Collection entries:

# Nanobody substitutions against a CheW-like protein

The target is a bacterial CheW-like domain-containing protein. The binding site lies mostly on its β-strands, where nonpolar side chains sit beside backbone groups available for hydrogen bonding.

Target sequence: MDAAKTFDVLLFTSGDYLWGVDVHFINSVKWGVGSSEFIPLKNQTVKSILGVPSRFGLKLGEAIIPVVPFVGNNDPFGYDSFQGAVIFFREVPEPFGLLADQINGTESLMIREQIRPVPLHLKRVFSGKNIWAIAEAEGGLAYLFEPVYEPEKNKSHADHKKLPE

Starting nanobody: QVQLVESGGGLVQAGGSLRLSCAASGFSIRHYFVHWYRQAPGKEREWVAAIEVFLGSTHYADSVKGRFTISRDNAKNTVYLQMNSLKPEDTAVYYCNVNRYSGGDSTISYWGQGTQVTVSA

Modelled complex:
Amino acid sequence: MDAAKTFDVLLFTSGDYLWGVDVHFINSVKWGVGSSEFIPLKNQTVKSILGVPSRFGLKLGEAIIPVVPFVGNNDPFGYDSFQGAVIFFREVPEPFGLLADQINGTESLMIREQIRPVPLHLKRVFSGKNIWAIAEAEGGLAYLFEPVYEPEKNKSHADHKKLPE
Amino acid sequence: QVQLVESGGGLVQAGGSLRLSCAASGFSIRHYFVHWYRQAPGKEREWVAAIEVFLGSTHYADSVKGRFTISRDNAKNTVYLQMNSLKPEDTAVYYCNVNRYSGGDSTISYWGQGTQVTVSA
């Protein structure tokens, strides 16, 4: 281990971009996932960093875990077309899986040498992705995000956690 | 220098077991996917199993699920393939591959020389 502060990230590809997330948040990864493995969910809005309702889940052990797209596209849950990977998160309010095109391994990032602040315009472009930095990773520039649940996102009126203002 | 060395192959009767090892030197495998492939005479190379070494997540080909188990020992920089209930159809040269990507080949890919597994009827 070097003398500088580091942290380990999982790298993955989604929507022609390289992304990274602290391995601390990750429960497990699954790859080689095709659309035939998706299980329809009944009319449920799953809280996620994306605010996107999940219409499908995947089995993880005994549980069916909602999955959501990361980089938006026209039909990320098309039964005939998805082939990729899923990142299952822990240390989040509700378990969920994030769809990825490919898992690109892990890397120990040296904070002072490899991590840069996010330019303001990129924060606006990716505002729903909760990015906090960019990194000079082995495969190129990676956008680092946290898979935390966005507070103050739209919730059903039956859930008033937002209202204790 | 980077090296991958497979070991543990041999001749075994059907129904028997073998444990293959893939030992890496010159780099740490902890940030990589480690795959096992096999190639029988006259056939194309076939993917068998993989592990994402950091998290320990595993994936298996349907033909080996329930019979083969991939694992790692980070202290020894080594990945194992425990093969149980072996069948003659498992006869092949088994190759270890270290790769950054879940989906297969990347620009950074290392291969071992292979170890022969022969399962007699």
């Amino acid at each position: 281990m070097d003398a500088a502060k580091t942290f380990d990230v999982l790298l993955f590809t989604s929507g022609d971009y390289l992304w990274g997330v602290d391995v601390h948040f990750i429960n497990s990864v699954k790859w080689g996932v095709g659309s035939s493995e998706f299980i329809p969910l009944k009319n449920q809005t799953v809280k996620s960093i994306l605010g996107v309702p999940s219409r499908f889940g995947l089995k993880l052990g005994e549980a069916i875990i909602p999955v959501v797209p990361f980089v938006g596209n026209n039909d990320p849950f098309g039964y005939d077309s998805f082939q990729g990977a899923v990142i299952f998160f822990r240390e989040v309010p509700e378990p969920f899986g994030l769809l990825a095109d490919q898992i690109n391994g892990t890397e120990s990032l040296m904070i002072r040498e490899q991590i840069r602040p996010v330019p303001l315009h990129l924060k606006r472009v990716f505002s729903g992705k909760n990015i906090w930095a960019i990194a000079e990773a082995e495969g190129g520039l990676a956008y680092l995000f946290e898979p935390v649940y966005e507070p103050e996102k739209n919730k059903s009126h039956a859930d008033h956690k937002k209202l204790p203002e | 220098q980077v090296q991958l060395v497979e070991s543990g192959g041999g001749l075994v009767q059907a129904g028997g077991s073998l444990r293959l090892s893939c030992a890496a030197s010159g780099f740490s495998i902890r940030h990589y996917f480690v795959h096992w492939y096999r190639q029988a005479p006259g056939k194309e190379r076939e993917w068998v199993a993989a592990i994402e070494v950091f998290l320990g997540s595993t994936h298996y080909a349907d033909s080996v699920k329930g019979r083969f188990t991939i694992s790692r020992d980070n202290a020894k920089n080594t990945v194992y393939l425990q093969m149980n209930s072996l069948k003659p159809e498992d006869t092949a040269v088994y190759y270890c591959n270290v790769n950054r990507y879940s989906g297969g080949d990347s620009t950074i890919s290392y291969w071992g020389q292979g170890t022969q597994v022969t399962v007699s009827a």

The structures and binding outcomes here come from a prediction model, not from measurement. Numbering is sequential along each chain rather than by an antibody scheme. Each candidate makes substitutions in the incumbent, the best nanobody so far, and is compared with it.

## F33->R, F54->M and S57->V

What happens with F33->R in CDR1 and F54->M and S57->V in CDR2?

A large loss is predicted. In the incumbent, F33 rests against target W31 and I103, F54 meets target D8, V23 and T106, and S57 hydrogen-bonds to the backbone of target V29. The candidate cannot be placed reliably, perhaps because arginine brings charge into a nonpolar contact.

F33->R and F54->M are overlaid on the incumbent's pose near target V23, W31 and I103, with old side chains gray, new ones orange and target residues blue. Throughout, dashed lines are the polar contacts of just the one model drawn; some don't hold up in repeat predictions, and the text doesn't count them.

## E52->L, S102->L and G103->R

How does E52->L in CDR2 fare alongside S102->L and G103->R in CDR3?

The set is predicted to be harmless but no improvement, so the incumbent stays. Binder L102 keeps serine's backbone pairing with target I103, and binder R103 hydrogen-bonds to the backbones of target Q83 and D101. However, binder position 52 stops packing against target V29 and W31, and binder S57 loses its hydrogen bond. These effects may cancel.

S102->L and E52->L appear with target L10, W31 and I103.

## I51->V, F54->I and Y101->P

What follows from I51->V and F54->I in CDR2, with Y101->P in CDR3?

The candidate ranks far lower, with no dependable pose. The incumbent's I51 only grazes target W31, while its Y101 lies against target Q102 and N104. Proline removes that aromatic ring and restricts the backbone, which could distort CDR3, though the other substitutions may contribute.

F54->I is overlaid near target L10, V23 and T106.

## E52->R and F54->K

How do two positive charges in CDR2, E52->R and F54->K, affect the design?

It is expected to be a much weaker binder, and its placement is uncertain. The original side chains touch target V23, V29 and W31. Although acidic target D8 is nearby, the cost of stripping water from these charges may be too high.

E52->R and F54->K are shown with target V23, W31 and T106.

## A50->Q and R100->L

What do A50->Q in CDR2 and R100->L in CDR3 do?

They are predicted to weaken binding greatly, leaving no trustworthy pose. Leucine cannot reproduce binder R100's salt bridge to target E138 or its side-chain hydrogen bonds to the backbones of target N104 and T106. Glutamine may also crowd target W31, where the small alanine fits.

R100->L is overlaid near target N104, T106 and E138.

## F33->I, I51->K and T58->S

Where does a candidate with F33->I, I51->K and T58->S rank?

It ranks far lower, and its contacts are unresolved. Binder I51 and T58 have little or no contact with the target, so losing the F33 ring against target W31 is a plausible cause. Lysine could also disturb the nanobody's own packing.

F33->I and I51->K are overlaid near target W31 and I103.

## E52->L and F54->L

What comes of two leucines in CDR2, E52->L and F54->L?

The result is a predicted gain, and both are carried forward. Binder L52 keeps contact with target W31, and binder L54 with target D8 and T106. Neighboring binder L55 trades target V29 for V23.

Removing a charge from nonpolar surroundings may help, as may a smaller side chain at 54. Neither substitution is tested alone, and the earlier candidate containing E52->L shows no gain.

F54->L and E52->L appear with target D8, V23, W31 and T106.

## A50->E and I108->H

▸ **What you will do**: In the records above, find the line containing "## E52->L and F54->L" and print it and every later line exactly, through the last one.

▸ **Final answer**:
## E52->L and F54->L

What comes of two leucines in CDR2, E52->L and F54->L?

The result is a predicted gain, and both are carried forward. Binder L52 keeps contact with target W31, and binder L54 with target D8 and T106. Neighboring binder L55 trades target V29 for V23.

Removing a charge from nonpolar surroundings may help, as may a smaller side chain at 54. Neither substitution is tested alone, and the earlier candidate containing E52->L shows no gain.

F54->L and E52->L appear with target D8, V23, W31 and T106.

## A50->E and I108->H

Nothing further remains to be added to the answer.